In 1948 a Grand Ole Opry newcomer, Little Jimmy Dickens, recorded their song “Country Boy,” which went to number one on the charts in 1949. In 1950 the Bryants moved to Nashville. In 1958 the Everly Brothers (from Knoxville) recorded the first of several Bryant songs: “Bye Bye Love,” which would define the Everly Brothers’ career. Later, the Everly Brothers recorded “All I have to Do is Dream” and “Wake Up Little Susie,” among other Bryant compositions.
Others who recorded the Bryants’ songs included Elvis Presley, the Beatles, Bob Dylan, the Grateful Dead, the Beach Boys, Tony Bennett, Simon and Garfunkel, Ray Charles, Roy Orbison, and Sarah Vaughan.
Among other honors, the Bryants have been inducted into the Country Music Hall of Fame (1991), the Rockabilly Hall of Fame, the National Songwriters’ Hall of Fame (1986), and the Nashville Songwriters Hall of Fame. In 1982 “Rocky Top” became a Tennessee State Song.

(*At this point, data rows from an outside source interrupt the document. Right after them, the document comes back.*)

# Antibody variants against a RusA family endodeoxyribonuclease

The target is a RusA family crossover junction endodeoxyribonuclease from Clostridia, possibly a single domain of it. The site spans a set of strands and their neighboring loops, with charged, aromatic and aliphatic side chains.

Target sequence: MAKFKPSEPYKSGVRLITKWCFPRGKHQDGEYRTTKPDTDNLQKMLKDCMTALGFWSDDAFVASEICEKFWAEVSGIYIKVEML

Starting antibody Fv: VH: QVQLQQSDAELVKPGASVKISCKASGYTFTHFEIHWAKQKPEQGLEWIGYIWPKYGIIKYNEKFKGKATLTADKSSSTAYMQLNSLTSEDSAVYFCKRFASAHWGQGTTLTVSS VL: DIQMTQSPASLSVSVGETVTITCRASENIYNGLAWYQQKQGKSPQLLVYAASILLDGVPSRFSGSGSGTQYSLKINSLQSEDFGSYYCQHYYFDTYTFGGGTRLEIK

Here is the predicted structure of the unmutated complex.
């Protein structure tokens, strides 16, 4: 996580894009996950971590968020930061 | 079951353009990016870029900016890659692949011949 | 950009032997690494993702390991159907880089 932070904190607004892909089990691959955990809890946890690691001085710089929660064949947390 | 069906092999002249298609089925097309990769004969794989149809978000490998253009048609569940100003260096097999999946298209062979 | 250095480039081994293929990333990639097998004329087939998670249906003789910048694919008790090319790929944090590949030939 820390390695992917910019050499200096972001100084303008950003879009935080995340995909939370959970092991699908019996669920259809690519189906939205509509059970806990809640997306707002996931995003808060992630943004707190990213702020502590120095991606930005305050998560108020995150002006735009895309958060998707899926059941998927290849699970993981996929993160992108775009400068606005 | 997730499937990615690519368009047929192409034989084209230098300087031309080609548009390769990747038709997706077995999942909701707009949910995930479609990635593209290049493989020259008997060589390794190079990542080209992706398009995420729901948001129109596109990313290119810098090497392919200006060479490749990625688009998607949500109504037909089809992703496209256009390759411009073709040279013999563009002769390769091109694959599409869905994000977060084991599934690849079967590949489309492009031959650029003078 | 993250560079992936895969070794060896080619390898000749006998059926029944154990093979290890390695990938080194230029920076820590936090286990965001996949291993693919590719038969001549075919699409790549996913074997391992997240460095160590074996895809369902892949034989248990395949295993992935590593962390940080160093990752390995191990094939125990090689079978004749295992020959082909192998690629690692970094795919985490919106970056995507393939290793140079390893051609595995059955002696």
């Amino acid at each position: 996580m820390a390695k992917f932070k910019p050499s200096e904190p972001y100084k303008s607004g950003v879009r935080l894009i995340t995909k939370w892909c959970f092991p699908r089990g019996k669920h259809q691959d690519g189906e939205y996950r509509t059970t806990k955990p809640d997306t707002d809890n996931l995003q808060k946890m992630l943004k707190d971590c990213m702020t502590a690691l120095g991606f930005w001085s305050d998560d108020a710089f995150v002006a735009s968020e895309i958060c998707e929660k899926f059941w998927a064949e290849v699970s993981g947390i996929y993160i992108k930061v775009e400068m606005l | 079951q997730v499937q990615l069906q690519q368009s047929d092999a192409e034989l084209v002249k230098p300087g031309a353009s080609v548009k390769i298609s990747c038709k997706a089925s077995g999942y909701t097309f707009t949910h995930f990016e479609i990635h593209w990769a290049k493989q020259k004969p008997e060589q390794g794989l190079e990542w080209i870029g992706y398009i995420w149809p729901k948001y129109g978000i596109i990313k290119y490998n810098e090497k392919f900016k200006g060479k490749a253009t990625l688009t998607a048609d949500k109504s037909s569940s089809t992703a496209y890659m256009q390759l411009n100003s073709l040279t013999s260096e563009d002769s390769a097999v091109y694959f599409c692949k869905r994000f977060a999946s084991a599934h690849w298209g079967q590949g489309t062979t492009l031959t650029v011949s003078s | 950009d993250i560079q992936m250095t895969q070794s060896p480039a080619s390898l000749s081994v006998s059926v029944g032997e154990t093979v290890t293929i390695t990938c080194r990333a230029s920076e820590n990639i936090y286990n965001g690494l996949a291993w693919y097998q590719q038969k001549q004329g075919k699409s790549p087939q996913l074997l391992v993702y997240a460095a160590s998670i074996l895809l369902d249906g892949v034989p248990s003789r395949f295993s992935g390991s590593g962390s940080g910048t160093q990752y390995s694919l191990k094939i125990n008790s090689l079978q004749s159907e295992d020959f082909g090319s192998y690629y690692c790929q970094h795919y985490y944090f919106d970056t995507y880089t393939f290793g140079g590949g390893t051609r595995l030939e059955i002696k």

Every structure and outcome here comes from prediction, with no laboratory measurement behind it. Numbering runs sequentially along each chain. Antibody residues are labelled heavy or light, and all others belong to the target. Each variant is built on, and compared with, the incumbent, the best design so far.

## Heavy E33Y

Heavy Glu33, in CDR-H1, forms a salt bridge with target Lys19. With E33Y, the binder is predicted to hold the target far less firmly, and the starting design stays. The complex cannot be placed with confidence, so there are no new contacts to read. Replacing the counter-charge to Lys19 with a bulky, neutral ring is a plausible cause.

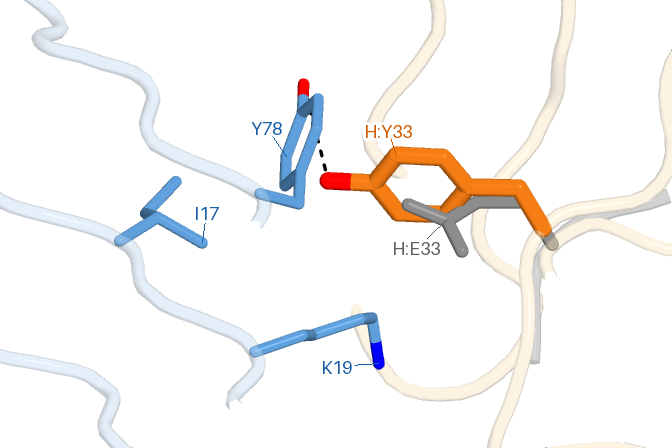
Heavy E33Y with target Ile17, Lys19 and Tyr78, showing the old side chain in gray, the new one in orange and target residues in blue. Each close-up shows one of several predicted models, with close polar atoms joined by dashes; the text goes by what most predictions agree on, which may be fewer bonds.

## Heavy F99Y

In 2017, there was a special “Rocky Top” exhibit that opened in Hodges Library, accompanied by a performance from the Pride of the Southland Band. Included in the exhibit was the original handwritten ‘Rocky Top’ manuscript, written by the Bryants in 1967, in room 388 of the Gatlinburg Inn in Gatlinburg, Tennessee. Sons of the Bryants Del and Dane loaned both the manuscript and the guitar their father used when composing Rocky Top, as well as other ‘Rocky Top’ related memorabilia for the exhibit.